Saturday, October 6, 2018

Baking Lessons

      My friend Tracy asked if I would like to give her granddaughter, Mataya, a lesson in making pies when she came down for some cooking lessons last summer. I, of course, was delighted. I thought I had learned enough since the first pie I baked, in the kitchen of my boyfriend's house in Cambridge fifty years ago, to teach an eleven-year-old child something useful. 
       We decided to cook at my house and to make one savory pie and one sweet one. I sent Mataya some recipe choices. She picked chicken pot pie and strawberry lime mousse tartlets. She and Tracy would come over mid-morning, and we would eat what we cooked for lunch.
      "Pie crusts are tricky.," I told Mataya as we began. "Sometimes they work, and sometimes they don't." She was not intimidated.
      I explained that it was important to keep the butter cold, to work the butter-and-flour mixture to a uniform consistency, to add very cold (iced) water to the butter-and-flour mixture, and not to overwork the dough.
      Mataya moved quickly and with confidence. It wasn't that she didn't listen to me but that she didn't seem to need to know what I was telling her. She whizzed through the process, moving from one step to another without hesitation. The dough was made, divided into four parts, and refrigerated. 
       While the dough was chilling, we made the crust for the chicken pot pie, then turned to the lime mousse filling for the tartlets.

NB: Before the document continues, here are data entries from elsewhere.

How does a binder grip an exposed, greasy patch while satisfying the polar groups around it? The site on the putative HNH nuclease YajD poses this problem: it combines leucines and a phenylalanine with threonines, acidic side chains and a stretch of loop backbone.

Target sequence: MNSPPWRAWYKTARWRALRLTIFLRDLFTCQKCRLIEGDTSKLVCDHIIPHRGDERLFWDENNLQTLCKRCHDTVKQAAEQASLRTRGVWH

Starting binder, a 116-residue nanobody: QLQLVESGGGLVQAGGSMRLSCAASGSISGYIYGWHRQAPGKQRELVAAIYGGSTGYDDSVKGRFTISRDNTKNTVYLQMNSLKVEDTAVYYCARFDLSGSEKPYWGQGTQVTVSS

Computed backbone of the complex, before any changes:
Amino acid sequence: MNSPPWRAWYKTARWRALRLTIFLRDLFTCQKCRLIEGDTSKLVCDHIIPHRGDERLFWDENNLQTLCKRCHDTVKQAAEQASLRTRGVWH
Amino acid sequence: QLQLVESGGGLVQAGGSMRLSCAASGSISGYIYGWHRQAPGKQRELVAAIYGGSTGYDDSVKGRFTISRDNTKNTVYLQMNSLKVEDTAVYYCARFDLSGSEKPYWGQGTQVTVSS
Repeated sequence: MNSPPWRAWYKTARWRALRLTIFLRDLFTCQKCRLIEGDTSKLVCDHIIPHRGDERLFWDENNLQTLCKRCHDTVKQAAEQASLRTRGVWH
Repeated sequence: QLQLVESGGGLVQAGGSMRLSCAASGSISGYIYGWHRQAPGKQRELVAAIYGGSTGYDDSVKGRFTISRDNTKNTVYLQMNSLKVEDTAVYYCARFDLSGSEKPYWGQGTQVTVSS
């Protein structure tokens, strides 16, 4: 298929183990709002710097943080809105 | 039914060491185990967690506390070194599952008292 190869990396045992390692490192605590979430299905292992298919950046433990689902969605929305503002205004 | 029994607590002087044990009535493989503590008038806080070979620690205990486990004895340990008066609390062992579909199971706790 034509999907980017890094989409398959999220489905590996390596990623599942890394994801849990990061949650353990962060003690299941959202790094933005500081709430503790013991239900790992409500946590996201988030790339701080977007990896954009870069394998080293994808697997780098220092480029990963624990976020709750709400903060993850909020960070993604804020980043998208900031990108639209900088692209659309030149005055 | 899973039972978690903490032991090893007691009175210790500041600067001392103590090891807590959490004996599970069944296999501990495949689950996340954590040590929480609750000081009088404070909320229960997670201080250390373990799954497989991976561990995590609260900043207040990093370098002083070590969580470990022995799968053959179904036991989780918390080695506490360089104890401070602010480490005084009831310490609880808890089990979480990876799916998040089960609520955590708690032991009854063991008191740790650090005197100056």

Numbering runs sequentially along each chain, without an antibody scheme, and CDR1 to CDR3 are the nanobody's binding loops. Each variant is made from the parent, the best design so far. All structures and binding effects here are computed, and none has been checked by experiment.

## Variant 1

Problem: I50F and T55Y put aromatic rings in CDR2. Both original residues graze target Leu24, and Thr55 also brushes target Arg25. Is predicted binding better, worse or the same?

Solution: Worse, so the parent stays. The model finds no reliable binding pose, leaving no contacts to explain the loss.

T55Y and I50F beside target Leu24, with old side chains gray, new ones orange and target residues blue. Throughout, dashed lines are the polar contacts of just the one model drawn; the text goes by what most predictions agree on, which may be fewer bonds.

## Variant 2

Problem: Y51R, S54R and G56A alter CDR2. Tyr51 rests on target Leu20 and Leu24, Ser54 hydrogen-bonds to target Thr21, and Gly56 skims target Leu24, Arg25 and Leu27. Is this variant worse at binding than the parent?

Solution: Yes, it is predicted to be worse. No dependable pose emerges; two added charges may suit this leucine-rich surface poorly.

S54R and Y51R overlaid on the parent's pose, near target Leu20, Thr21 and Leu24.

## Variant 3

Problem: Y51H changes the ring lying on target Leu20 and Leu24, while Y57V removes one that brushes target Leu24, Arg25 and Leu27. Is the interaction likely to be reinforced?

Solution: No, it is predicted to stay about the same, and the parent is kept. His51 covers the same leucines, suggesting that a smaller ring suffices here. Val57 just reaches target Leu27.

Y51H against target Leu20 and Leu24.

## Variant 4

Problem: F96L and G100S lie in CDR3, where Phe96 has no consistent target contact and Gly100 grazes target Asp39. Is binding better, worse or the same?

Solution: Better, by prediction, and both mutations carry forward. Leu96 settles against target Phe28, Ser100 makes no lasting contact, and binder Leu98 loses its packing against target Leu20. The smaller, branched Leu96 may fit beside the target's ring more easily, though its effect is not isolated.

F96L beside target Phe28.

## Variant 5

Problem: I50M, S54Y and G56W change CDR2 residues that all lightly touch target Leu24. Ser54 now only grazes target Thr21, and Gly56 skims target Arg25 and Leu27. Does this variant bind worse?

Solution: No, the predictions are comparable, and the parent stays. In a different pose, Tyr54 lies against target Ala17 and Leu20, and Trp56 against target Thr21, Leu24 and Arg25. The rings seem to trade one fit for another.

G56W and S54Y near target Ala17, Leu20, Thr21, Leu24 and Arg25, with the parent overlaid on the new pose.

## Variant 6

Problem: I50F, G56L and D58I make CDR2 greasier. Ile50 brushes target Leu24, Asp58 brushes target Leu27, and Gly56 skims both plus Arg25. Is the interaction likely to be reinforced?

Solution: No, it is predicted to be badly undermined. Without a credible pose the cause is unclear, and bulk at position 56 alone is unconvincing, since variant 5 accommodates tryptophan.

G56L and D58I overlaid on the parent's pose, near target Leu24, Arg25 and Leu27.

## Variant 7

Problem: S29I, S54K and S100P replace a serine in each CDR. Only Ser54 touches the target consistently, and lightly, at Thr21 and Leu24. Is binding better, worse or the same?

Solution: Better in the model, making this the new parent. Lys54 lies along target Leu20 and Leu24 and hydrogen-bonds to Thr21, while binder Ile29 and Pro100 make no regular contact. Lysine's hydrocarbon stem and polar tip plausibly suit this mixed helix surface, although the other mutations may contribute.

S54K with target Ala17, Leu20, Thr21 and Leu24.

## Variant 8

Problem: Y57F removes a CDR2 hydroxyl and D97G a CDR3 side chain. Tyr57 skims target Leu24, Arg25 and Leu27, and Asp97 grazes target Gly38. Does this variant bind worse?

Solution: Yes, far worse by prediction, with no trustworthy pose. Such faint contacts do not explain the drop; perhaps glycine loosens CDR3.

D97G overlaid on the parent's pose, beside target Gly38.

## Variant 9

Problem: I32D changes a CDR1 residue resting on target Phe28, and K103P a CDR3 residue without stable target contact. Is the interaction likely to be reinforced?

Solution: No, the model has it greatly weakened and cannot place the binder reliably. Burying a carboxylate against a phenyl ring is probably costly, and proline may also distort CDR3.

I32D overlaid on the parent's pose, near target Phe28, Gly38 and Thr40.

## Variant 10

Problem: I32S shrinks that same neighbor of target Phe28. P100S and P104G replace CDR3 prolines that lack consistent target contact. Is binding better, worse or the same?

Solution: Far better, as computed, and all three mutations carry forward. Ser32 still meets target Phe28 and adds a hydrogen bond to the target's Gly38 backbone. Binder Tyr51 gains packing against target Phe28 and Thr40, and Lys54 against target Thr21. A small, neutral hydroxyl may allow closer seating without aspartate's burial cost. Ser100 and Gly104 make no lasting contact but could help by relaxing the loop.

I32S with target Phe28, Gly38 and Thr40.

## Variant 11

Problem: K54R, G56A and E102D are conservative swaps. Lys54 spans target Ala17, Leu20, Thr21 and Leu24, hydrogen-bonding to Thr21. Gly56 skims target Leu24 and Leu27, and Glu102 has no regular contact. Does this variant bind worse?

I started to instruct again, talking about the importance of timing and so forth. That's when Mataya told me about the cooking camps she has been to and what she learned there and the variety of things she cooked and how well she had done. I began to think I had nothing at all to teach Mataya. I never took a cooking class. She probably knew stuff I didn't know. I began to see that my role wasn't to teach Mataya anything about baking but simply to give her an opportunity to make some pies. 

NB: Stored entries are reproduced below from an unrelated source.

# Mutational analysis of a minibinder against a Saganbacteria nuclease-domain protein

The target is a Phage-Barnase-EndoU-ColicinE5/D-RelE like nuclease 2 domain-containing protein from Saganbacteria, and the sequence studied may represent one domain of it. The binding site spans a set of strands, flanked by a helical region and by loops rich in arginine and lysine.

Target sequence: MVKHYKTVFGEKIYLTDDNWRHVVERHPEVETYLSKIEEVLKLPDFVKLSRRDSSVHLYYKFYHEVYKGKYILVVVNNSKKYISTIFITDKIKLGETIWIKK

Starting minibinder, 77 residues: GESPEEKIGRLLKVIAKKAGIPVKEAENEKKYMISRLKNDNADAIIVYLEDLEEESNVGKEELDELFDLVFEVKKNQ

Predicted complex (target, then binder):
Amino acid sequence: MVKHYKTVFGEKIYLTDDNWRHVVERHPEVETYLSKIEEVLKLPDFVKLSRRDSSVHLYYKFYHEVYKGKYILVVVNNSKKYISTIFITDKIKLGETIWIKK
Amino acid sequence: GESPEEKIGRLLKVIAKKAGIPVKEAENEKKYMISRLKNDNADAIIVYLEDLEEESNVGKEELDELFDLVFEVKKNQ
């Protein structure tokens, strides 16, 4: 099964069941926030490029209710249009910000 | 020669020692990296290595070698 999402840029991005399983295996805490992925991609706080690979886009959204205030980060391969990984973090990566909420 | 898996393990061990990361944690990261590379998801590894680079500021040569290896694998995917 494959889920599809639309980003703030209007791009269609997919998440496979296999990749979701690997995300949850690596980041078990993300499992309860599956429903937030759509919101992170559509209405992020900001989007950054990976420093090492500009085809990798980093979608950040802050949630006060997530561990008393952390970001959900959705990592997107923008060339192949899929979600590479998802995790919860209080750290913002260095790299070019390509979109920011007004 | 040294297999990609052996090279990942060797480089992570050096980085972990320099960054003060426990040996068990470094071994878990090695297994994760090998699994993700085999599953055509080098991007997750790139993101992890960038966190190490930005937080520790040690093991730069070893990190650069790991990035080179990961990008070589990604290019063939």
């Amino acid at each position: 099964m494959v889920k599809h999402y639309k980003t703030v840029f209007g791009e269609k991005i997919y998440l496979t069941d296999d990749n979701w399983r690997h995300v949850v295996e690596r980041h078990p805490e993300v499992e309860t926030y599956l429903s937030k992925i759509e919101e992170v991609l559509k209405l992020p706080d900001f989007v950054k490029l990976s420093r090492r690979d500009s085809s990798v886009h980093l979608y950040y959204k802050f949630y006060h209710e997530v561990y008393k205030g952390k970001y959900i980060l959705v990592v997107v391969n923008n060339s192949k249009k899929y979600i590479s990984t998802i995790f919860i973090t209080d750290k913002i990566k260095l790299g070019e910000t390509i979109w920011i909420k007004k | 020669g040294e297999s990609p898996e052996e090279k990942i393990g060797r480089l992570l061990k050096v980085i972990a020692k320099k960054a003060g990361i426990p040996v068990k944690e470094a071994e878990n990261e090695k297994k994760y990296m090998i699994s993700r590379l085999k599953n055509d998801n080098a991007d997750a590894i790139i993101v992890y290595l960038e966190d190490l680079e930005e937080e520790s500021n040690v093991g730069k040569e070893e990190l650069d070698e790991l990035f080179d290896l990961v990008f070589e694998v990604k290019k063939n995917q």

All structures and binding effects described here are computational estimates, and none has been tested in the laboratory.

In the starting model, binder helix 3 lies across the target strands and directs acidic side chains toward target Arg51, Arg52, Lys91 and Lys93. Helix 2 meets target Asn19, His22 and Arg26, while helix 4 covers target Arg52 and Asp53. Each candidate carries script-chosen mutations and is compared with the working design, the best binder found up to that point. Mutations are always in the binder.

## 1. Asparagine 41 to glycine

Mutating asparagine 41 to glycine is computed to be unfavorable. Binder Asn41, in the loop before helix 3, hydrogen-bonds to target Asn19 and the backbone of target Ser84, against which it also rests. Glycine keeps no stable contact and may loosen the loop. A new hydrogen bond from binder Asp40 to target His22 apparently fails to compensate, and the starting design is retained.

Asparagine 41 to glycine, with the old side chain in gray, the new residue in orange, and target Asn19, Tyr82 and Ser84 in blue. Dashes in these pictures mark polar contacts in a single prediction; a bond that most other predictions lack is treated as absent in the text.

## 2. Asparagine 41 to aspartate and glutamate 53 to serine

      I knew that Mataya had also taken skiing lessons and had done some rigorous bicycle camp. She told me about going to a computer coding camp earlier in the summer. When I asked which activity she preferred, she said cooking (though maybe now, after another even more exciting bicycle camp, she might have changed her preferences).
      While Mataya and I were making the lime mousse filling, Tracy realized we weren't going to get around to cooking the chicken, so she took over that part of the project, chopping celery and carrots and stewing the chicken in its vegetable broth.

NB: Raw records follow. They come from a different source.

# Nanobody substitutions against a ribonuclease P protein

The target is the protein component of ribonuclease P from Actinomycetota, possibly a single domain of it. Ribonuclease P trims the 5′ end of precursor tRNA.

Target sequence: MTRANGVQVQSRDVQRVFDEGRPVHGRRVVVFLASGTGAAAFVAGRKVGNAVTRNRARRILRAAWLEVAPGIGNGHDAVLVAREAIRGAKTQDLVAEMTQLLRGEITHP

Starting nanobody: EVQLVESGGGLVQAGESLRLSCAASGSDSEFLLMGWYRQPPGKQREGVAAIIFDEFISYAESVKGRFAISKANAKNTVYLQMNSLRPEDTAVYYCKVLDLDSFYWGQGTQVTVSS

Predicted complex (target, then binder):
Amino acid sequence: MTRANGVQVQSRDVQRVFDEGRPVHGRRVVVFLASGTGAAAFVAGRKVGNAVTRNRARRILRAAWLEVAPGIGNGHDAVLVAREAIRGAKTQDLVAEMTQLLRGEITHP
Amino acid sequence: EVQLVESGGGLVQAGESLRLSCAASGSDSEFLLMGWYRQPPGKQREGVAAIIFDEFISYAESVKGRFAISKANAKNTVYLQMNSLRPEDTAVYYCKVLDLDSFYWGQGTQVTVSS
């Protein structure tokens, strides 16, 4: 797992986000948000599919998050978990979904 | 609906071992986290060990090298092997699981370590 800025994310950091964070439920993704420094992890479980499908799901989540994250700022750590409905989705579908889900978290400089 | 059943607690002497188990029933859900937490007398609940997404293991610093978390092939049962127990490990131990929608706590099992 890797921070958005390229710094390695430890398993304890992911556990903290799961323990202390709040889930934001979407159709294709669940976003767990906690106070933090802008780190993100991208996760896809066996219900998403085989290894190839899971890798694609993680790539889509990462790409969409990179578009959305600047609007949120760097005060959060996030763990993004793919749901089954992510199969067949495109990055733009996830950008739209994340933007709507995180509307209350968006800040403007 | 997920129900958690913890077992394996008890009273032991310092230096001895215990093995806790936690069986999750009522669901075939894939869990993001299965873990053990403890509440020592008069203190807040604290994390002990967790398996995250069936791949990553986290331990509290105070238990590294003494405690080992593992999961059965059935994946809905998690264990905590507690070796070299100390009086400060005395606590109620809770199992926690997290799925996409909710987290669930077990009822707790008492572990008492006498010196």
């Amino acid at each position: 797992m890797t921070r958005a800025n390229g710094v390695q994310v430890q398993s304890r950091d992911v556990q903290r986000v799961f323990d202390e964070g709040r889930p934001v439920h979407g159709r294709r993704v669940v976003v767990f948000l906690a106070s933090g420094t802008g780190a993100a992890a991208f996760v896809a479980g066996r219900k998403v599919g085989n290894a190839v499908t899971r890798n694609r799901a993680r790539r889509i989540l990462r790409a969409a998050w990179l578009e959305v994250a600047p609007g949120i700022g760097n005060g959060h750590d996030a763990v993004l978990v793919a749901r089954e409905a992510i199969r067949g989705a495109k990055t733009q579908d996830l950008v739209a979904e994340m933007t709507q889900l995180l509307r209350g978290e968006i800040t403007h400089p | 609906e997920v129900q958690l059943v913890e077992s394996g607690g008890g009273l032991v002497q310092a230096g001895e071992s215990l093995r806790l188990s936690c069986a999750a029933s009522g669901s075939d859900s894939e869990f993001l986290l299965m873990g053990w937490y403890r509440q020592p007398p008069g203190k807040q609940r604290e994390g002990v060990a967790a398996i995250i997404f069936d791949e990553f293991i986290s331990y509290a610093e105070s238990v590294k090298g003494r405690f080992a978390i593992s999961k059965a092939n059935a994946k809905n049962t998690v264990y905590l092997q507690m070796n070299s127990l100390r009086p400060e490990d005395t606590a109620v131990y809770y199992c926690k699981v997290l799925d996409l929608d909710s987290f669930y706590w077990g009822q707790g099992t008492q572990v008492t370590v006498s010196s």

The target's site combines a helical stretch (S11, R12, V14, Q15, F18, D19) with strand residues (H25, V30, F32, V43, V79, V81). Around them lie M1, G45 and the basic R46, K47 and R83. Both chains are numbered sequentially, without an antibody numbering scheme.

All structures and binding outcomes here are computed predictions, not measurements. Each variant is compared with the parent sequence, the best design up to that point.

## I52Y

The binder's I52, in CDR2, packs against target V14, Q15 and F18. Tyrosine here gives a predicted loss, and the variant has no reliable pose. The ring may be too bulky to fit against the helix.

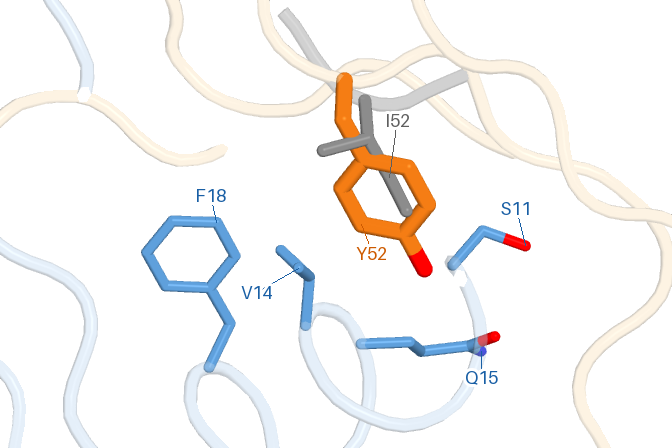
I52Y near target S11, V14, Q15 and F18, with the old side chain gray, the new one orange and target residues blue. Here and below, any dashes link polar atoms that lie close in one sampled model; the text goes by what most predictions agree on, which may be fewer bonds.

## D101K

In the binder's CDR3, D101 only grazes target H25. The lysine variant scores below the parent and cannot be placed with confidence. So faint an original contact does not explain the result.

      I spread my pastry mat on the kitchen counter, anchored it with tape, and brought out the chilled dough, then, unable to leave the teaching mode, started instructing Mataya on how to roll out a pie dough. Full of confidence, she wielded the rolling pin briskly. "Don't push so hard," I suggested. "If you work it too hard, the dough will be tough." Four pastry rounds were cut out and pushed into the tart shells, filled with beans, and put into the oven.
      Mataya admitted that she was the kind of cook who made a mess in the kitchen, but she impressed me by being the kind of cook who also immediately cleaned that mess, readying the kitchen for the next step, which, in this case, was to fill the cooled tart shells with the lime mousse, then to decorate the tarts. Mataya cut the strawberries into quarters and stuck them jauntily in a quadrant pattern. The bold red strawberries looked cute on the lime green filling.

      The tarts went into the refrigerator and the chicken pot pie into the oven. Tracy, Mataya, and I gave the kitchen a final cleaning and set the table for lunch. 
      Mataya's pie crusts were excellent. They were not tough. The crust for the chicken pot pie did not turn soggy. The crusts for the tartlets were flaky and perfectly complementary to the sharp citrus flavor of the filling. Mataya talked about how she would adjust the recipe, what she would do different next time. She talked liked a judge on the British Baking Show. 
      I was impressed with what Mataya had done. In not too many years, I think, I'll have to go to her house for baking lessons.